* Task prompt: From the entries below, count the lines with "likely". Write only the count.

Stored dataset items

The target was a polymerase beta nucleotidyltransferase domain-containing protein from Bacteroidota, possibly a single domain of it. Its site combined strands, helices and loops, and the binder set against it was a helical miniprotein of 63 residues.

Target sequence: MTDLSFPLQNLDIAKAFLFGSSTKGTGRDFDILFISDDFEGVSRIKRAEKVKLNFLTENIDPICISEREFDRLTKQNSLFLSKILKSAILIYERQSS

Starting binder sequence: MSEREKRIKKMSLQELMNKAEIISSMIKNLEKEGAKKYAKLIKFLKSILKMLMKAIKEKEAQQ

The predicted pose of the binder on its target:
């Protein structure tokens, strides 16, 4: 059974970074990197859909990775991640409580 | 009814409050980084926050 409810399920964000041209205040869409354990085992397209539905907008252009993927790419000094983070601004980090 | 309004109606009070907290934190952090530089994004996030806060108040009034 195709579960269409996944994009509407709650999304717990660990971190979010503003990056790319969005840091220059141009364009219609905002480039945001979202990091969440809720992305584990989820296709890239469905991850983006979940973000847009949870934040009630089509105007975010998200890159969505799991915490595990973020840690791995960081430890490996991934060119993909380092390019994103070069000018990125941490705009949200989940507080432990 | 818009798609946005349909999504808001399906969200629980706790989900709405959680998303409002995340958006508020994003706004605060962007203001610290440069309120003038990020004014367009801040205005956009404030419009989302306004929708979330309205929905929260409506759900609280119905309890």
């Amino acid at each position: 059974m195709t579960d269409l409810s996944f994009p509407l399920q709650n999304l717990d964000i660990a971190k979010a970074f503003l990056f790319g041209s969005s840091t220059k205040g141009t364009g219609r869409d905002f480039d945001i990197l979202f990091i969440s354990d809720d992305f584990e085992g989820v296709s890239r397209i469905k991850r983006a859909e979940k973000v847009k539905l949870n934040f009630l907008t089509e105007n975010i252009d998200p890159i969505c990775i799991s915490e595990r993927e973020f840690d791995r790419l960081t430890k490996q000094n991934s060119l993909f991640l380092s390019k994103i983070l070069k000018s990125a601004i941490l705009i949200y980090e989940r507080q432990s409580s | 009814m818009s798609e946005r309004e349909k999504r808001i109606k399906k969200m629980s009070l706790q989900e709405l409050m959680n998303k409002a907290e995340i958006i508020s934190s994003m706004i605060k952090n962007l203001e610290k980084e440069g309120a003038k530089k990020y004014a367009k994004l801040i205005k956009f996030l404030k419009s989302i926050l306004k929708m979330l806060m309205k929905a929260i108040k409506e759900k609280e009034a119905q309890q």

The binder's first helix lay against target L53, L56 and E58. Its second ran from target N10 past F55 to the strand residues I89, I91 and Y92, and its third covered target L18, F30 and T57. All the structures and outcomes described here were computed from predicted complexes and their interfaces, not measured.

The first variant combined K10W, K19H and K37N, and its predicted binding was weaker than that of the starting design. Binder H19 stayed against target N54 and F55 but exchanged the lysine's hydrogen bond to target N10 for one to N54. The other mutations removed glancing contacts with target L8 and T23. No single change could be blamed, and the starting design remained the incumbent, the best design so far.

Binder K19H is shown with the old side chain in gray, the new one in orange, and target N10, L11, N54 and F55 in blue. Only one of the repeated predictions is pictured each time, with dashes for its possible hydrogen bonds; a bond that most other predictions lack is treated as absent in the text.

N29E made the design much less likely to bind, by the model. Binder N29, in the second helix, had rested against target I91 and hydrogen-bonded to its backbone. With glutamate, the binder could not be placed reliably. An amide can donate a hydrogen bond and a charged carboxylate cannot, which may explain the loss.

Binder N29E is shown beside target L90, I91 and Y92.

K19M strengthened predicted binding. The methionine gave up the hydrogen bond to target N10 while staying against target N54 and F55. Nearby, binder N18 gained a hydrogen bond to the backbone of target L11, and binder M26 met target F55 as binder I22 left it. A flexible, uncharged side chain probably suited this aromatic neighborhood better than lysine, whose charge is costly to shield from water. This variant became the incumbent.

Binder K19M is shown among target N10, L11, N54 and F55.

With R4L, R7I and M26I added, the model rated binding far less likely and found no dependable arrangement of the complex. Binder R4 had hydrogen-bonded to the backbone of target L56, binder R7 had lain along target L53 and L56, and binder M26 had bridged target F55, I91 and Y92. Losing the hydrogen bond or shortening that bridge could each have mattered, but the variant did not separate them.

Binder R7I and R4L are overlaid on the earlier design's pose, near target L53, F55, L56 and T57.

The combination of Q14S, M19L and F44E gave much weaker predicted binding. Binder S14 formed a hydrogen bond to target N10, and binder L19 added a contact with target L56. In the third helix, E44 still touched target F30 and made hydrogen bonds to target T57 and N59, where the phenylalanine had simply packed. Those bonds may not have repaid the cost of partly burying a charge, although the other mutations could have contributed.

* Completed task: 2